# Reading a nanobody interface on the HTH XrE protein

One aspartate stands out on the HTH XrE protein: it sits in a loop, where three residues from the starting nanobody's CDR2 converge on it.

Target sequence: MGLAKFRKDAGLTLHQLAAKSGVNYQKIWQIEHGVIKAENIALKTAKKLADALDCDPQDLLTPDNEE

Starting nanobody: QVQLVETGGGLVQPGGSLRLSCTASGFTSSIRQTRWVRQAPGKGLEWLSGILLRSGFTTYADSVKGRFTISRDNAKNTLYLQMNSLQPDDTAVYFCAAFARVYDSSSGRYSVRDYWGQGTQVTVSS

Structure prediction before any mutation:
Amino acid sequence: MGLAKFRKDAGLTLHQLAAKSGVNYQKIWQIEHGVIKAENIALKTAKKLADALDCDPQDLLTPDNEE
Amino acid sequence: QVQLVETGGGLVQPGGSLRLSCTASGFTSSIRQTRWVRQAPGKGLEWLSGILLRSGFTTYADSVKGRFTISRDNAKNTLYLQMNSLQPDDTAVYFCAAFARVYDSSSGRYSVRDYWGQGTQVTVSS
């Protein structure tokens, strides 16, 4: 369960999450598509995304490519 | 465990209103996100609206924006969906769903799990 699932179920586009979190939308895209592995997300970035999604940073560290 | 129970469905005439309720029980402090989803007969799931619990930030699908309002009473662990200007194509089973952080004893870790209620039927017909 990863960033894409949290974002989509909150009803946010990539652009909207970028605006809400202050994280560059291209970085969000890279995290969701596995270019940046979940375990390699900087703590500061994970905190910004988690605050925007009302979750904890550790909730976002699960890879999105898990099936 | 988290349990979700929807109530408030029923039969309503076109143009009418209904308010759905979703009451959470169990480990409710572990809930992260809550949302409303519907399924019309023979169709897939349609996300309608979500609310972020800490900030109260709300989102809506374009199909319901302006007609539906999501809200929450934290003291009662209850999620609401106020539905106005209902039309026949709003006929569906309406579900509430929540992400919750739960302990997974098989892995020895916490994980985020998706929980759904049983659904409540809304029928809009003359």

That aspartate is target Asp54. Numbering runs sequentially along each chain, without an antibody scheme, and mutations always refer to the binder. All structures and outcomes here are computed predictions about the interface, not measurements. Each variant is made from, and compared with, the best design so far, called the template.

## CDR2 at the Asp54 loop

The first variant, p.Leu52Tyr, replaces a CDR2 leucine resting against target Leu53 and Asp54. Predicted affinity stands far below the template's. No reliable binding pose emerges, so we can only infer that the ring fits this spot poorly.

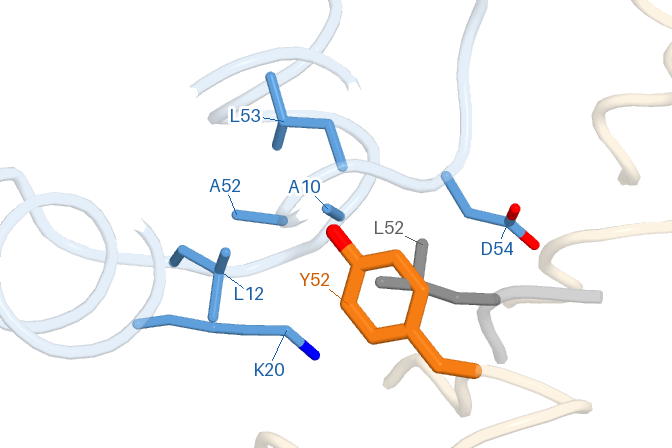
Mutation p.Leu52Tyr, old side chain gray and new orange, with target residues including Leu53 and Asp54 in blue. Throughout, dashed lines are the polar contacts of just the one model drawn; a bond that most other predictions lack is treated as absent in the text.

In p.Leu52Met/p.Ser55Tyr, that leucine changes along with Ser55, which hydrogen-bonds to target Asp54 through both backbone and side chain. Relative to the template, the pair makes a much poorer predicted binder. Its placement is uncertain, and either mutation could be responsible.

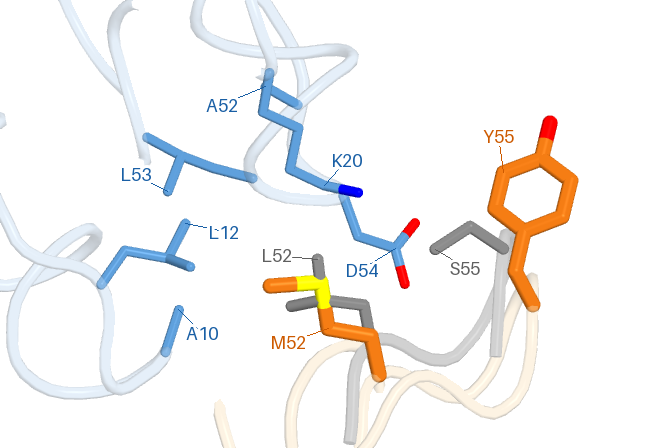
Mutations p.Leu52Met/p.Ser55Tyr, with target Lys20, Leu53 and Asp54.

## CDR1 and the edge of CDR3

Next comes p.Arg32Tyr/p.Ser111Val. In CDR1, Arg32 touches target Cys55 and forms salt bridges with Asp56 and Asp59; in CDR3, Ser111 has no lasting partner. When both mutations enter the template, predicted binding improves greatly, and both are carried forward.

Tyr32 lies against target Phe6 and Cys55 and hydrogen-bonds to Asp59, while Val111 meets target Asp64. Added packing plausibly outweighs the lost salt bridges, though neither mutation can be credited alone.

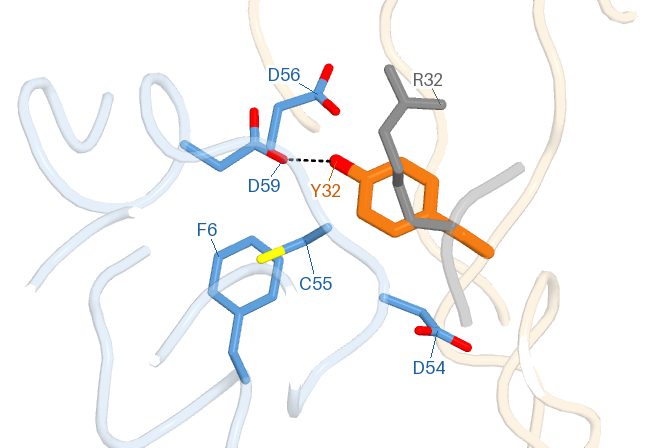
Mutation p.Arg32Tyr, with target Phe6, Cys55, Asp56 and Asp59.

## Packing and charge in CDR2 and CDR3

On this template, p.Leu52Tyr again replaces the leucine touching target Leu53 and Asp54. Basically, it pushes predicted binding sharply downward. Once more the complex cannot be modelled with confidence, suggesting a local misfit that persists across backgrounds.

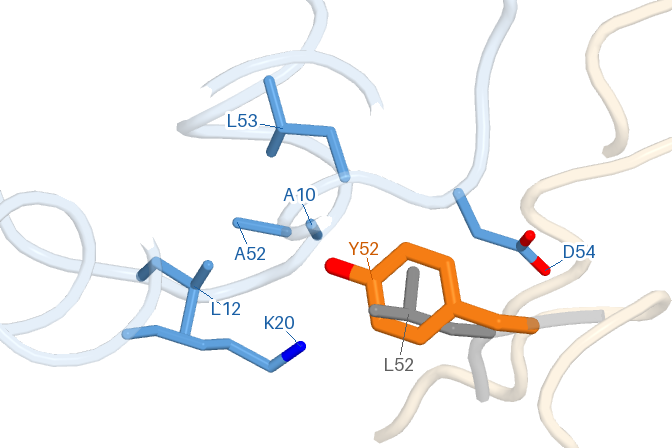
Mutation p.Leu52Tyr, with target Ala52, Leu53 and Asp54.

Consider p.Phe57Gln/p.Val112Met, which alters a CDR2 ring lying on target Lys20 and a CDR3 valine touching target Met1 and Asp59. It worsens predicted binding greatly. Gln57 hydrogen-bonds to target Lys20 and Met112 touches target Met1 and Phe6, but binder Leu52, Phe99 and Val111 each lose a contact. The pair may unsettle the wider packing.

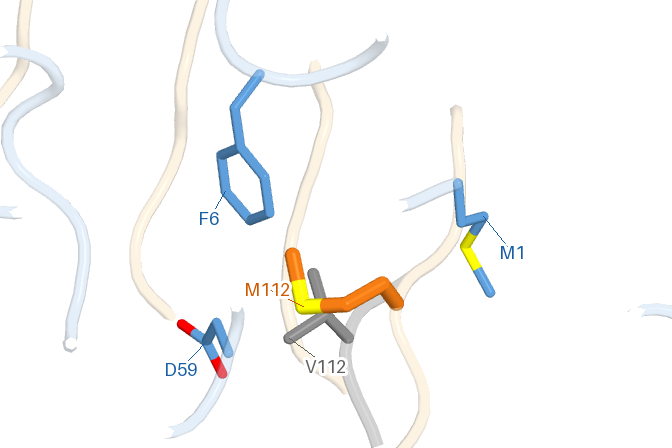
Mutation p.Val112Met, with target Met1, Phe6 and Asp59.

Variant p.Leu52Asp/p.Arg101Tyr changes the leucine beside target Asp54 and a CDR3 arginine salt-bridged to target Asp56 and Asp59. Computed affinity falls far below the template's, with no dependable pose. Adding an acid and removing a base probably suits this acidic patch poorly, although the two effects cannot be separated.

Problem:
Working from the entries above, reproduce exactly and only the lines beginning with the line that has "In p.Leu52Met/p.Ser55Tyr, that" and ending with the line that has "Mutations p.Leu52Met/p.Ser55Tyr, with"; omit all pictures.

Solved problem:
In p.Leu52Met/p.Ser55Tyr, that leucine changes along with Ser55, which hydrogen-bonds to target Asp54 through both backbone and side chain. Relative to the template, the pair makes a much poorer predicted binder. Its placement is uncertain, and either mutation could be responsible.

Mutations p.Leu52Met/p.Ser55Tyr, with target Lys20, Leu53 and Asp54.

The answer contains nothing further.